The electronic device 500 may also communicate with one or more external devices 600 (e.g., keyboard, pointing device, bluetooth device, etc.), with one or more devices that enable a user to interact with the electronic device 500, and/or with any devices (e.g., router, modem, etc.) that enable the electronic device 500 to communicate with one or more other computing devices. Such communication may occur via input/output (I/O) interfaces 550. Also, the electronic device 500 may communicate with one or more networks (e.g., a Local Area Network (LAN), a Wide Area Network (WAN), and/or a public network, such as the internet) via the network adapter 560. As shown, the network adapter 560 communicates with the other modules of the electronic device 500 over the bus 530. It should be appreciated that although not shown in the figures, other hardware and/or software modules may be used in conjunction with the electronic device 500, including but not limited to: microcode, device drivers, redundant processing units, external disk drive arrays, RAID systems, tape drives, and data backup storage systems, among others.
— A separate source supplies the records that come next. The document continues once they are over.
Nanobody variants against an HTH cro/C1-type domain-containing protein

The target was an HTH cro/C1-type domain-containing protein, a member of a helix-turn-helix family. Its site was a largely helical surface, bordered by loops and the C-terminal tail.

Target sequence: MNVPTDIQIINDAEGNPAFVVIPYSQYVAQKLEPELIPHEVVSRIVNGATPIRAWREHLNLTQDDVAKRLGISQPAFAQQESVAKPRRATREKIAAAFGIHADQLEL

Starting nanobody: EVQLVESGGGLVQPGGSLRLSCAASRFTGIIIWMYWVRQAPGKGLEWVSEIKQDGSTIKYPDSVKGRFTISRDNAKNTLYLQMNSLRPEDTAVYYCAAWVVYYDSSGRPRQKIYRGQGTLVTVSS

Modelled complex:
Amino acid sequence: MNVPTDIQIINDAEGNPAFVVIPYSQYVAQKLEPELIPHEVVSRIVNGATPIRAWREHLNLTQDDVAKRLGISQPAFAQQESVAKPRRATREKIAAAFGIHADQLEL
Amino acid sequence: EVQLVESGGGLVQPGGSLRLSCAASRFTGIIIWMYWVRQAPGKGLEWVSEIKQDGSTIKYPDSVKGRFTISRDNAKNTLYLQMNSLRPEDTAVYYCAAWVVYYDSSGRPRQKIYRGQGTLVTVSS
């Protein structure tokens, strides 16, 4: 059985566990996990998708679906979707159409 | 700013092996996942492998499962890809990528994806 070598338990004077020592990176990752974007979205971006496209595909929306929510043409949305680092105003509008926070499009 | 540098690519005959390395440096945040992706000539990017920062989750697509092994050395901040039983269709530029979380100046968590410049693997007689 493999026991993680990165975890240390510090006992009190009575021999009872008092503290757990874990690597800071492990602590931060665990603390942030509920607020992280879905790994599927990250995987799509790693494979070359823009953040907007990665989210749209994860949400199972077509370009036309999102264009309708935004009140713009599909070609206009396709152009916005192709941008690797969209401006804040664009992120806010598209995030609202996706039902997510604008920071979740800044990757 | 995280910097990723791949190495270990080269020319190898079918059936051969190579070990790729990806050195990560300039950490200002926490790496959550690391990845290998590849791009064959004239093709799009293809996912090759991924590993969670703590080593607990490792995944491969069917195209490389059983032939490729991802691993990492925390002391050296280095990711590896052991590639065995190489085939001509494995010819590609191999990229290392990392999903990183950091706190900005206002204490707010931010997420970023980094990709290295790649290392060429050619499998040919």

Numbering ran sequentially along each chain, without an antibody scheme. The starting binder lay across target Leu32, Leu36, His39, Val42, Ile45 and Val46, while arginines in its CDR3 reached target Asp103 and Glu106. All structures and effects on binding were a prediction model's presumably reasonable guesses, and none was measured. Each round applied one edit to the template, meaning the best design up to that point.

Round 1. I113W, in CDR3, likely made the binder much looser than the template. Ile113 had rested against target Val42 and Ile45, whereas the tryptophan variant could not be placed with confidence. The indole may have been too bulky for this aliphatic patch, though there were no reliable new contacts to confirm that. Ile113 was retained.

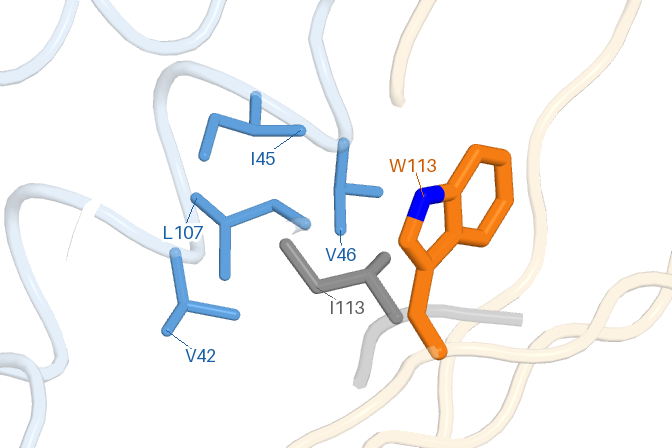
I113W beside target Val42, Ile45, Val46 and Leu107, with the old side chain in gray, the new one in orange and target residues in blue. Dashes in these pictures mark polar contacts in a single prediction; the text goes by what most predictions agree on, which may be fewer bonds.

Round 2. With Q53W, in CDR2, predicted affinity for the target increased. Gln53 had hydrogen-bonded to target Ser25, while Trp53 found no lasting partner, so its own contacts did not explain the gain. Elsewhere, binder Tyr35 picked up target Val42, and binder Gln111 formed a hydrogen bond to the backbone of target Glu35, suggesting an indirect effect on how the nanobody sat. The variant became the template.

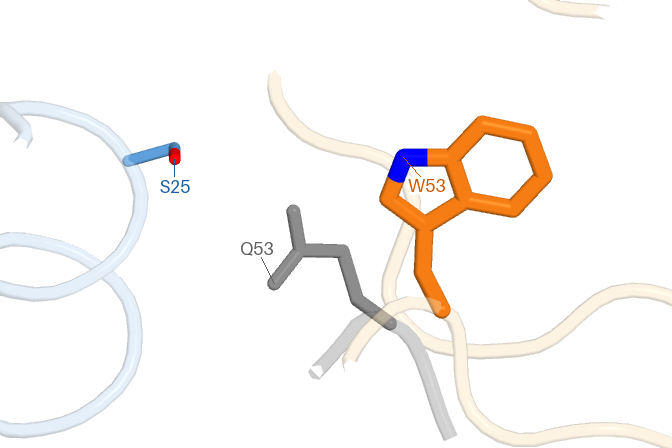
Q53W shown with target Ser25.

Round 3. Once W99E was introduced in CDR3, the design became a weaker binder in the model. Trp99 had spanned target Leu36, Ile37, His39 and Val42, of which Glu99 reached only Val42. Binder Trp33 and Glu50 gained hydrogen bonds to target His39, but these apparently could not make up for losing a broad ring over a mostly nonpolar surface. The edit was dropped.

Through the above description of the embodiments, those skilled in the art will readily understand that the exemplary embodiments described herein may be implemented by software, or by software in combination with necessary hardware. Therefore, the technical solution according to the embodiments of the present disclosure may be embodied in the form of a software product, which may be stored in a non-volatile storage medium (which may be a CD-ROM, a usb disk, a removable hard disk, etc.) or on a network, and includes several instructions to enable a computing device (which may be a personal computer, a server, a terminal device, or a network device, etc.) to execute the method according to the embodiments of the present disclosure.

In an exemplary embodiment of the present disclosure, there is also provided a computer-readable storage medium having stored thereon a program product capable of implementing the above-described method of the present specification. In some possible embodiments, aspects of the invention may also be implemented in the form of a program product comprising program code means for causing a terminal device to carry out the steps according to various exemplary embodiments of the invention described in the above section "exemplary methods" of the present description, when said program product is run on the terminal device.

Referring to fig. 6, a program product 700 for implementing the above method according to an embodiment of the present invention is described, which may employ a portable compact disc read only memory (CD-ROM) and include program code, and may be run on a terminal device, such as a personal computer. However, the program product of the present invention is not limited in this regard and, in the present document, a readable storage medium may be any tangible medium that can contain, or store a program for use by or in connection with an instruction execution system, apparatus, or device.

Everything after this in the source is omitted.